朝食のパンを咀嚼していると、兄にそう言われた。
授業後、つまり夕方の部活の時間帯を指しているのだろう。目玉焼きをつつきながら若干目をこちらから逸らす忠朝の様子を朱音は不思議に思い、呼び出された理由を尋ねるがどうにも躱されるばかりだった。
もやりと気になるまま一日を過ごし、指定の時刻になり、帰り支度を済ませると朱音は武道場を目指す。
「失礼します、」
挨拶をしながら入ると夕方の武道場から独特の熱気を感じた。普段板張りに踏み入る事もないため、靴下越しにじんわりした熱が伝わってくる。
制服を着たままの、文字通り部外者が入ってくると、当然剣道部や柔道部員の目を引いてしまう。

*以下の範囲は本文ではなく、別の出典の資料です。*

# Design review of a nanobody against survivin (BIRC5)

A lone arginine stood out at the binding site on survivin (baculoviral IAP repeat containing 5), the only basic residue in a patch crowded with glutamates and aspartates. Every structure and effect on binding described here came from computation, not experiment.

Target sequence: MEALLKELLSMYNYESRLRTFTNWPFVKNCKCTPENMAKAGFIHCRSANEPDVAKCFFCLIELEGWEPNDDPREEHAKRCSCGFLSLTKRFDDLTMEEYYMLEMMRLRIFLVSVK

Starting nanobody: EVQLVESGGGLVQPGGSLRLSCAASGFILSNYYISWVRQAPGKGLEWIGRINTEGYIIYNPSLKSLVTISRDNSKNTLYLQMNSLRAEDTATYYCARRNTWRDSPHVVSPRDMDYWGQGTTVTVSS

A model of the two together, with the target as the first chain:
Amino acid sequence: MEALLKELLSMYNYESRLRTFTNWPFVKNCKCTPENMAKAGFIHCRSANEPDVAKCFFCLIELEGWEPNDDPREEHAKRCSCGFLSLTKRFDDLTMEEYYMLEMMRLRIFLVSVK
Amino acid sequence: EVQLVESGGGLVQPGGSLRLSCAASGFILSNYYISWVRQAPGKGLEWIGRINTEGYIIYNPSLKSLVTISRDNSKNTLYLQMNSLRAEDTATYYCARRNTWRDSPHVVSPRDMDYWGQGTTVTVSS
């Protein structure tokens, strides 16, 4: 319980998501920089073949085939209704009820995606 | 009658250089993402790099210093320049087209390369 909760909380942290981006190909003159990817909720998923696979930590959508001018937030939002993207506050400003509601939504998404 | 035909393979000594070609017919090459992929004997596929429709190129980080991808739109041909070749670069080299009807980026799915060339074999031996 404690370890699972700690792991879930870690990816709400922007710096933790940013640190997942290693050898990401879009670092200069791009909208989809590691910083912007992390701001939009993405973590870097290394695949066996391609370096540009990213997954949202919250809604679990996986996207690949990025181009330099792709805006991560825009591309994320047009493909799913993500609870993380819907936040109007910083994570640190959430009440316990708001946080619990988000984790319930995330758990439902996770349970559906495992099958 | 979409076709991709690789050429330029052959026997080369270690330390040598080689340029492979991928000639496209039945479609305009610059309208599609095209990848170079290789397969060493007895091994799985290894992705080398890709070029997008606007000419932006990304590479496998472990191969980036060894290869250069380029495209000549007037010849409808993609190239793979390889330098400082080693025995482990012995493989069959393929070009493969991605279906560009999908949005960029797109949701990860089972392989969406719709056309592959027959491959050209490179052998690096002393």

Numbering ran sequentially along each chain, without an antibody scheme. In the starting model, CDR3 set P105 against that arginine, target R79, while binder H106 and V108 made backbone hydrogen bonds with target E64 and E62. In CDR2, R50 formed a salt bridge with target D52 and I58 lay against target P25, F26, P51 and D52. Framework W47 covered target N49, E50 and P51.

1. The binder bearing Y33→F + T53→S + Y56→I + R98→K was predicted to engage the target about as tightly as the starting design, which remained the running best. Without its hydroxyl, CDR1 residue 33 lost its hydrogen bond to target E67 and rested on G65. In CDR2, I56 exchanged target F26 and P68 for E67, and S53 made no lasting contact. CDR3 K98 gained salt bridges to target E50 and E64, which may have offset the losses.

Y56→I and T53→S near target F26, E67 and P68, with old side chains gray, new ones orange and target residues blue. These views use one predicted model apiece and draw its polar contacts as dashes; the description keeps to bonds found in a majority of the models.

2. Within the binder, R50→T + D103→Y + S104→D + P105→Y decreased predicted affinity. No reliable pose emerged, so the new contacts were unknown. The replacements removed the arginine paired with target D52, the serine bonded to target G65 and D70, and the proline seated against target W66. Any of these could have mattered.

ひとまず剣道着の生徒が多くいる方に視線を彷徨わせると一際背の高い兄を一番に見つけた。
「おお、来よったとね!」
見つけた兄に話しかける間もなく、入口側から別の人物に声を掛けられた。
そちらを向くと剣道着を纏った姿勢の良い老教師が佇んでいた。
「おまはんが忠朝どんの妹じゃの!」
「は、はい」
状況的にこの人物がが剣道部の顧問なのだろう。
声が聞こえてきて気づいたらしい兄も朱音の元へやってきて隣に立った。
「先生、こいつがそうです」
「なるほどの。癖毛な所ばそっくりじゃのう」
「兄上、わたしがここに呼ばれた理由は?」
「すまんの。この島津が会うてみたいと忠朝どんに頼んだんじゃ!剣道部ば勧誘ではなか、安心せんね!」
腰に手を当てて快活に笑ってみせる島津先生。それだけの為にわざわざ呼ばれたというのも不思議な話だ。余程兄が先生に気に入られているという事なのだろうか。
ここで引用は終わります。